■ **REQUIREMENT**: Below are records; how many of their lines contain "system"? Give the number and no other words.

■ **SOURCE INFORMATION**:
========================

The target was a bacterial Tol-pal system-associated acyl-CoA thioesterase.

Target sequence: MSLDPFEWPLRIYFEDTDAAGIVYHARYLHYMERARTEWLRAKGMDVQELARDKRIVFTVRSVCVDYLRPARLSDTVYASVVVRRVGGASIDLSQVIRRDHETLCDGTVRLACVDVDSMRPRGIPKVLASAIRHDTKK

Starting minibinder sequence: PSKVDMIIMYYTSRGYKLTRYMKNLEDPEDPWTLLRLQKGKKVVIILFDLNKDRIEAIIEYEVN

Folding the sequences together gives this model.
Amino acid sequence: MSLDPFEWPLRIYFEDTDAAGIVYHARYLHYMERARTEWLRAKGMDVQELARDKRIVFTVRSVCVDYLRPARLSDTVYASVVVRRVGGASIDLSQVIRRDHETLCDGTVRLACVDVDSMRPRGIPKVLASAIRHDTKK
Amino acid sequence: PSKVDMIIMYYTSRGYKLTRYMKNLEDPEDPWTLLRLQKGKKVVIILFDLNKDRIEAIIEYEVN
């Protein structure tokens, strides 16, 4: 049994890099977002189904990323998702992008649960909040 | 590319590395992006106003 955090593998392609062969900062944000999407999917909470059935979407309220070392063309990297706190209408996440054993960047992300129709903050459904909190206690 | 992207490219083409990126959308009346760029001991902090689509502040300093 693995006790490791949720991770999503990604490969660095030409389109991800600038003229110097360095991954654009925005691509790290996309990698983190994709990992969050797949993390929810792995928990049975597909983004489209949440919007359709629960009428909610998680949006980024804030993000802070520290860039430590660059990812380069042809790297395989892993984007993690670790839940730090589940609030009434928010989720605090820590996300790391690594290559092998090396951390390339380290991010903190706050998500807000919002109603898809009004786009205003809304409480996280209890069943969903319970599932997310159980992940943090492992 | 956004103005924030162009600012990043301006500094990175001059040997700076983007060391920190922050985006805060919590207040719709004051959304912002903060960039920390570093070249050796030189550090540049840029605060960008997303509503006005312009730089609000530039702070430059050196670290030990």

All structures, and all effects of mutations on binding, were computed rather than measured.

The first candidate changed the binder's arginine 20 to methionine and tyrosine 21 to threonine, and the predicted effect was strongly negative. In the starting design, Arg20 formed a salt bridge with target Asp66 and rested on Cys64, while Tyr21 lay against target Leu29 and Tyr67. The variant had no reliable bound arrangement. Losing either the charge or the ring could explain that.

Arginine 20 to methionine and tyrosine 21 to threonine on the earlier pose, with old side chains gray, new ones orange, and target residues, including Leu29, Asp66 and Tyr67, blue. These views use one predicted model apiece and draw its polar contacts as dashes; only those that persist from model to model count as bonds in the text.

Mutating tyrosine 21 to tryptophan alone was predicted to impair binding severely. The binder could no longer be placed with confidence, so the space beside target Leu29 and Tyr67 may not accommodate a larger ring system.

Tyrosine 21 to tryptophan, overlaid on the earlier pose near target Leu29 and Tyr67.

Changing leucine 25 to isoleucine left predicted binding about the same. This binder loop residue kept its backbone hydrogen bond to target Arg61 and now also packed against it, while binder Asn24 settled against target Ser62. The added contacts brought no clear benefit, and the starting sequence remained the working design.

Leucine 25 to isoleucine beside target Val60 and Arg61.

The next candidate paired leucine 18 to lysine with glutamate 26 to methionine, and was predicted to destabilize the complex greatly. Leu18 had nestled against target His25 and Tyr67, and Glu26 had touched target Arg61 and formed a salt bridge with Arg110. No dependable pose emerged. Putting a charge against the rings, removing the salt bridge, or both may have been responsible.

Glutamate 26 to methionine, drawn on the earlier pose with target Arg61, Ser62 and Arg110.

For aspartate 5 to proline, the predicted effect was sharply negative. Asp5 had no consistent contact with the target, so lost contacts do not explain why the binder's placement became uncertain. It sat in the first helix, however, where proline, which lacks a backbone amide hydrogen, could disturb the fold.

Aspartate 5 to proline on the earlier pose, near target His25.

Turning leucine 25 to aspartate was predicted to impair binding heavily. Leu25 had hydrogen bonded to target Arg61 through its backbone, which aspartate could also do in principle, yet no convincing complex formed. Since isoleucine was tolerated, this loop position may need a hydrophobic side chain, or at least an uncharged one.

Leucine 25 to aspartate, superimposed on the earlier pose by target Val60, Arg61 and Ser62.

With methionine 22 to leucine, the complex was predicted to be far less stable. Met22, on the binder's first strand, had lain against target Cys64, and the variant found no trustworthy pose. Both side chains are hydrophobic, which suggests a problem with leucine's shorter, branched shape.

========================

■ **OUTPUT FOR THIS EXERCISE**: 2